Les noms sont beaulx qu’appropria Nature,
Aux membres bas de toute creature,
Mais blasonner ces membres veneriques,
Les exaltant ainsi que deiffiques,
C’est une erreur et une ydolatrie,
De quoy la terre à dieu vengeance crie.
O quelz menteurs ! O quels beaulx blasonneurs,
Qui font marché si grand de leurs honneurs !
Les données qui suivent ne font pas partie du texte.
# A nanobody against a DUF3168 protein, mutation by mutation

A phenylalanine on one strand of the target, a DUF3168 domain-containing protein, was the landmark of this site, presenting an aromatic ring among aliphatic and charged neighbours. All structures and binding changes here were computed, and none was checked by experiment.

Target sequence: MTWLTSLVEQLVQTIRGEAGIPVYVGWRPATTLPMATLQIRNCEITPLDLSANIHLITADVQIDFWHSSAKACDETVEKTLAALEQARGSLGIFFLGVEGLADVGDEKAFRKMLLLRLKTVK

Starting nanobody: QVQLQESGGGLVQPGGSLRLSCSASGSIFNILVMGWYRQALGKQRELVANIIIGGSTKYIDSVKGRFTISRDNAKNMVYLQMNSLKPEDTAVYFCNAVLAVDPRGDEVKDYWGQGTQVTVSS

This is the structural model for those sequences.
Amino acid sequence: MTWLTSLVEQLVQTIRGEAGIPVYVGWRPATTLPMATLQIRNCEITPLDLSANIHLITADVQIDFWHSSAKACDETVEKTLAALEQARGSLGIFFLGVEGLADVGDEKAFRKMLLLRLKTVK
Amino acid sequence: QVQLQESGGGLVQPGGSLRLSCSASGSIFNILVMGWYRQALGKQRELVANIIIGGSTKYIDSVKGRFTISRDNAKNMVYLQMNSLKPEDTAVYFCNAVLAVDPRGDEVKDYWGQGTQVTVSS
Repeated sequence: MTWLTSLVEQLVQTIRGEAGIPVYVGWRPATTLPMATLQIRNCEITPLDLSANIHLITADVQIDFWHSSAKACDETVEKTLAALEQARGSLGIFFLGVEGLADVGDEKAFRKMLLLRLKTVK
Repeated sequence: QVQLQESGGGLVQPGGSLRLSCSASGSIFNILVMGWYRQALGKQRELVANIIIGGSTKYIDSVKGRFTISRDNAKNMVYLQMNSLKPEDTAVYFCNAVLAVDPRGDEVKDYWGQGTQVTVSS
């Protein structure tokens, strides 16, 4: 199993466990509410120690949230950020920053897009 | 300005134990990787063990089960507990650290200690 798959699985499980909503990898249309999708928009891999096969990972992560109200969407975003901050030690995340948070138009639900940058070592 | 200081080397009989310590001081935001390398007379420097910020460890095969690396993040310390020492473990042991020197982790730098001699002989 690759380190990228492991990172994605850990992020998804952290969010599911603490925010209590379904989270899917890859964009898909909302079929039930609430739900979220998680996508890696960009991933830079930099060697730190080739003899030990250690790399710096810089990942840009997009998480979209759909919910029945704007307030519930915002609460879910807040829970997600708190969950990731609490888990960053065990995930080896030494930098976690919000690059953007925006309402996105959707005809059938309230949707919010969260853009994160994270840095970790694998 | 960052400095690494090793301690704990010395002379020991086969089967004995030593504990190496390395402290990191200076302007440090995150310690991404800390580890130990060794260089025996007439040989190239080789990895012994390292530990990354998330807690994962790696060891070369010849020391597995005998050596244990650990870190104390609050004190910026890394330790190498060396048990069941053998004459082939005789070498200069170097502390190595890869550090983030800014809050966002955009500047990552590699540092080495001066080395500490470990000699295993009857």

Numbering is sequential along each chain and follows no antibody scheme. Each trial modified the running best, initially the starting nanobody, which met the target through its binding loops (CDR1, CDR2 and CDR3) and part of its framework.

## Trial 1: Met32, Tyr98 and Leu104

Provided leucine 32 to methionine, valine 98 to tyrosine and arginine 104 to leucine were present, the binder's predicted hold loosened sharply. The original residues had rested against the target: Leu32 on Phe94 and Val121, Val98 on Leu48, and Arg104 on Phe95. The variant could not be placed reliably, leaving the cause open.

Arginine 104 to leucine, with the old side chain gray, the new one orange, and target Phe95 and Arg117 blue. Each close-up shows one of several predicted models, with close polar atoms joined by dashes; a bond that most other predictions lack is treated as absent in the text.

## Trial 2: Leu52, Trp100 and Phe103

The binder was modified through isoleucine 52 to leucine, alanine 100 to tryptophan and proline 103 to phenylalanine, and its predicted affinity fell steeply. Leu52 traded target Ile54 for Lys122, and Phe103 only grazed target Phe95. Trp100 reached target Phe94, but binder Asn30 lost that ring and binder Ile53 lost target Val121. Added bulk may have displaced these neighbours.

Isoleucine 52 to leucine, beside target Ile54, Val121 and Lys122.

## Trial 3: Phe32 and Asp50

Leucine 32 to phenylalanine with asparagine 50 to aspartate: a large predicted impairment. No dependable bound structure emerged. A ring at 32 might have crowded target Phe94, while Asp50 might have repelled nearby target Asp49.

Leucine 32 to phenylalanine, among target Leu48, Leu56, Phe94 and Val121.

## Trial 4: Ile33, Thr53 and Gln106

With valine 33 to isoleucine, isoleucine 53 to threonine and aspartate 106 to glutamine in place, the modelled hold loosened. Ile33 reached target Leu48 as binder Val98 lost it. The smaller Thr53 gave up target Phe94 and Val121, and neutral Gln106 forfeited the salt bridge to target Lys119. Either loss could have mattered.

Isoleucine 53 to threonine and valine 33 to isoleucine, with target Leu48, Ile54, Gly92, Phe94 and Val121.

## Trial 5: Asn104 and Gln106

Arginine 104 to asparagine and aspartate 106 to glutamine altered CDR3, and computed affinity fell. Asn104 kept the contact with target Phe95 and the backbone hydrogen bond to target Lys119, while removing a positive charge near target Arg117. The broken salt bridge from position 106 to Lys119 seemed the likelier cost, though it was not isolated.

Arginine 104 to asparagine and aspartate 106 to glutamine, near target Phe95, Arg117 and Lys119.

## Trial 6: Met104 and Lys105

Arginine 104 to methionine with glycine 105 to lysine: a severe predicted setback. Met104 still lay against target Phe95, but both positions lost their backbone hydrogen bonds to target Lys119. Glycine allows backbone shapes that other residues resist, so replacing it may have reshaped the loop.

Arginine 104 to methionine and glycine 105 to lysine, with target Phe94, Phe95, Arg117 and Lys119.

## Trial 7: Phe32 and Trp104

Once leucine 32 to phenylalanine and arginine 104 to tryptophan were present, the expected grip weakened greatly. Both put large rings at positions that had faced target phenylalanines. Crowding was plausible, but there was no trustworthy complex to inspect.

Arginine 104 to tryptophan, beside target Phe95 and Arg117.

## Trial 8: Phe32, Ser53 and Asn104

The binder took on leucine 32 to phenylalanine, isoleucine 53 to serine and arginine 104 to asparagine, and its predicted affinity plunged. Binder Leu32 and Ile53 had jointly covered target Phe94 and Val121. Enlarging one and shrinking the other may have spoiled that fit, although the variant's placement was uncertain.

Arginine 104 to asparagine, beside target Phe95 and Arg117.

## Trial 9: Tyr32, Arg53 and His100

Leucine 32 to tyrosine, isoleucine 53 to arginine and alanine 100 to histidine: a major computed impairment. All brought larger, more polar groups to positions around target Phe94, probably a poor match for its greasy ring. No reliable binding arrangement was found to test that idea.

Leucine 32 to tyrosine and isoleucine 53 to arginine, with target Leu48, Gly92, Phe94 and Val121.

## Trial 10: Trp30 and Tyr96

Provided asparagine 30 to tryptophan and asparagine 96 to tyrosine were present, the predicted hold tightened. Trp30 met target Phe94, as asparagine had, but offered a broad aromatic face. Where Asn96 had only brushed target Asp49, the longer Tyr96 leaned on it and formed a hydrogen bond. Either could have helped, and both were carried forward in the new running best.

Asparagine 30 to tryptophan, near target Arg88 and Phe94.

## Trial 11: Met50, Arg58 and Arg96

Ma plume auroit grande honte d’escripre,
Telz vilains mots, et ma bouche à le dire,
D’eulx mesmes sont en faictz et dictz honteux,
Et Cicero dict, sans estre doubteux,
Que tout ainsi que Nature les cache,
De les nommer aussi elle se fache.
Pensez vous poinct, qui faictes ces Blasons,
Combien de gentz par voz sotes raisons
Vous abusez ? Certes la chose est seure,
Que ces sotz motz leur engendre luxure ;
Les gens de bien en sont scandalisez ;
Et vous, Seigneurs qui ces Blasons lisez,
Prenez la lettre et en laissez l’esprit,
Et plus ne soit tel cas mis par escript,
Car c’est l’esprit Cupido et Venus.
Et vous aussy, qui pour sçavantz tenuz
Estes des sotz : estes vous dictz Poetes ?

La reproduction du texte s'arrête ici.